## TASK DETAILS
Print the records below exactly, omitting all pictures.

+ + + + + + +

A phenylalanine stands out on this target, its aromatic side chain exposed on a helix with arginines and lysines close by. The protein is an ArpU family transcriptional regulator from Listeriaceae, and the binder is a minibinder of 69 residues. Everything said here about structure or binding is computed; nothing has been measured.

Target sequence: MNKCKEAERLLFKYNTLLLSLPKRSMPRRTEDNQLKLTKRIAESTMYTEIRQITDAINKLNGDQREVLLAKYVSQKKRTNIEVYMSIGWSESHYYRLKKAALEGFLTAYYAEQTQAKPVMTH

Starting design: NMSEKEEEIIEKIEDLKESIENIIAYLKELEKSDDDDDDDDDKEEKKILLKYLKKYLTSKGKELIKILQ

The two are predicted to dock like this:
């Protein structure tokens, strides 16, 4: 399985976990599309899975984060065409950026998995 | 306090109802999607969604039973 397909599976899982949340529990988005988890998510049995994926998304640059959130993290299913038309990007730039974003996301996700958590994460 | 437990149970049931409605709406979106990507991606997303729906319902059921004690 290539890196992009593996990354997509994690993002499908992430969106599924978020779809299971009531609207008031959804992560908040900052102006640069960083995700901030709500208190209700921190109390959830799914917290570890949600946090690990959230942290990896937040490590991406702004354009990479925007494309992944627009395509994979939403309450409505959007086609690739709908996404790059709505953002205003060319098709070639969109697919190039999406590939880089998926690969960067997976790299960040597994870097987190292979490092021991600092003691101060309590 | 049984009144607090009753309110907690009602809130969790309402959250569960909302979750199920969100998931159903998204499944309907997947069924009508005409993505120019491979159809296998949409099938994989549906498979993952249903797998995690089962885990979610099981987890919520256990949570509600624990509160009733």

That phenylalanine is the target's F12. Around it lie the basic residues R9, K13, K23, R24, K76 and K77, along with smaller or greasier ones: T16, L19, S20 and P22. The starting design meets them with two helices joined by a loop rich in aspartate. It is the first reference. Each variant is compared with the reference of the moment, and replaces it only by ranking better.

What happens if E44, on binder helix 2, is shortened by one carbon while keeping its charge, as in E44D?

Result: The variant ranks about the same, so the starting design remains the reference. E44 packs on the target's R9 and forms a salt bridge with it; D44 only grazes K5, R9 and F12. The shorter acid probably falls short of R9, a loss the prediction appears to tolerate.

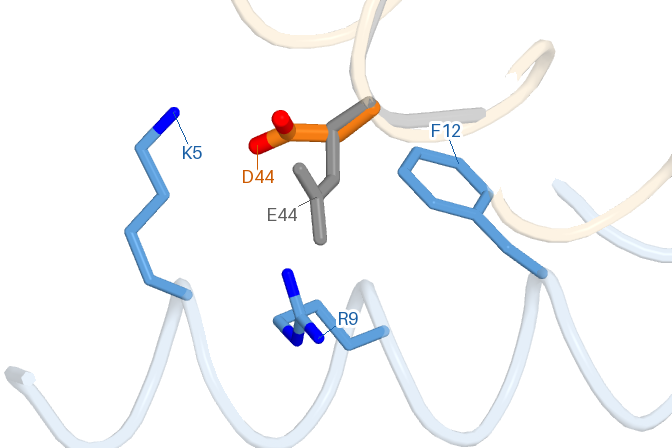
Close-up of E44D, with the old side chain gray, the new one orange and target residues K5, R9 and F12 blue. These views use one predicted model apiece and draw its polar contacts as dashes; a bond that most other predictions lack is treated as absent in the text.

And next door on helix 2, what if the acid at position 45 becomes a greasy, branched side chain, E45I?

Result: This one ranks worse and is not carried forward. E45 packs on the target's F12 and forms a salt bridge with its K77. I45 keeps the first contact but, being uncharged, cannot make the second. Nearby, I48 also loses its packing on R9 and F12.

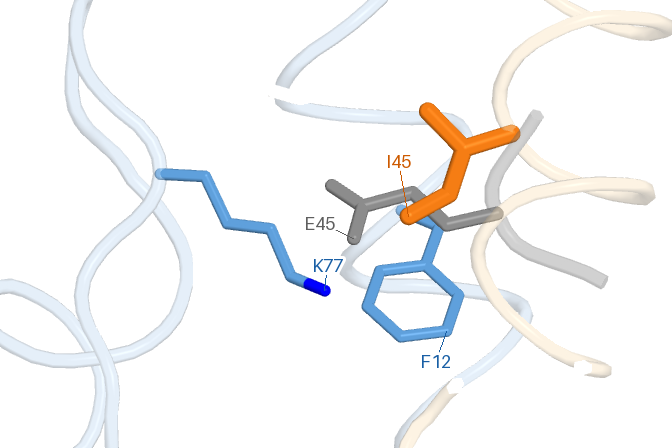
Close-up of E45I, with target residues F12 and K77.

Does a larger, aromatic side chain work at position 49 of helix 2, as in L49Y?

+ + + + + + +

## ANSWER SPACE
A phenylalanine stands out on this target, its aromatic side chain exposed on a helix with arginines and lysines close by. The protein is an ArpU family transcriptional regulator from Listeriaceae, and the binder is a minibinder of 69 residues. Everything said here about structure or binding is computed; nothing has been measured.

Target sequence: MNKCKEAERLLFKYNTLLLSLPKRSMPRRTEDNQLKLTKRIAESTMYTEIRQITDAINKLNGDQREVLLAKYVSQKKRTNIEVYMSIGWSESHYYRLKKAALEGFLTAYYAEQTQAKPVMTH

Starting design: NMSEKEEEIIEKIEDLKESIENIIAYLKELEKSDDDDDDDDDKEEKKILLKYLKKYLTSKGKELIKILQ

The two are predicted to dock like this:
């Protein structure tokens, strides 16, 4: 399985976990599309899975984060065409950026998995 | 306090109802999607969604039973 397909599976899982949340529990988005988890998510049995994926998304640059959130993290299913038309990007730039974003996301996700958590994460 | 437990149970049931409605709406979106990507991606997303729906319902059921004690 290539890196992009593996990354997509994690993002499908992430969106599924978020779809299971009531609207008031959804992560908040900052102006640069960083995700901030709500208190209700921190109390959830799914917290570890949600946090690990959230942290990896937040490590991406702004354009990479925007494309992944627009395509994979939403309450409505959007086609690739709908996404790059709505953002205003060319098709070639969109697919190039999406590939880089998926690969960067997976790299960040597994870097987190292979490092021991600092003691101060309590 | 049984009144607090009753309110907690009602809130969790309402959250569960909302979750199920969100998931159903998204499944309907997947069924009508005409993505120019491979159809296998949409099938994989549906498979993952249903797998995690089962885990979610099981987890919520256990949570509600624990509160009733």

That phenylalanine is the target's F12. Around it lie the basic residues R9, K13, K23, R24, K76 and K77, along with smaller or greasier ones: T16, L19, S20 and P22. The starting design meets them with two helices joined by a loop rich in aspartate. It is the first reference. Each variant is compared with the reference of the moment, and replaces it only by ranking better.

What happens if E44, on binder helix 2, is shortened by one carbon while keeping its charge, as in E44D?

Result: The variant ranks about the same, so the starting design remains the reference. E44 packs on the target's R9 and forms a salt bridge with it; D44 only grazes K5, R9 and F12. The shorter acid probably falls short of R9, a loss the prediction appears to tolerate.

Close-up of E44D, with the old side chain gray, the new one orange and target residues K5, R9 and F12 blue. These views use one predicted model apiece and draw its polar contacts as dashes; a bond that most other predictions lack is treated as absent in the text.

And next door on helix 2, what if the acid at position 45 becomes a greasy, branched side chain, E45I?

Result: This one ranks worse and is not carried forward. E45 packs on the target's F12 and forms a salt bridge with its K77. I45 keeps the first contact but, being uncharged, cannot make the second. Nearby, I48 also loses its packing on R9 and F12.

Close-up of E45I, with target residues F12 and K77.

Does a larger, aromatic side chain work at position 49 of helix 2, as in L49Y?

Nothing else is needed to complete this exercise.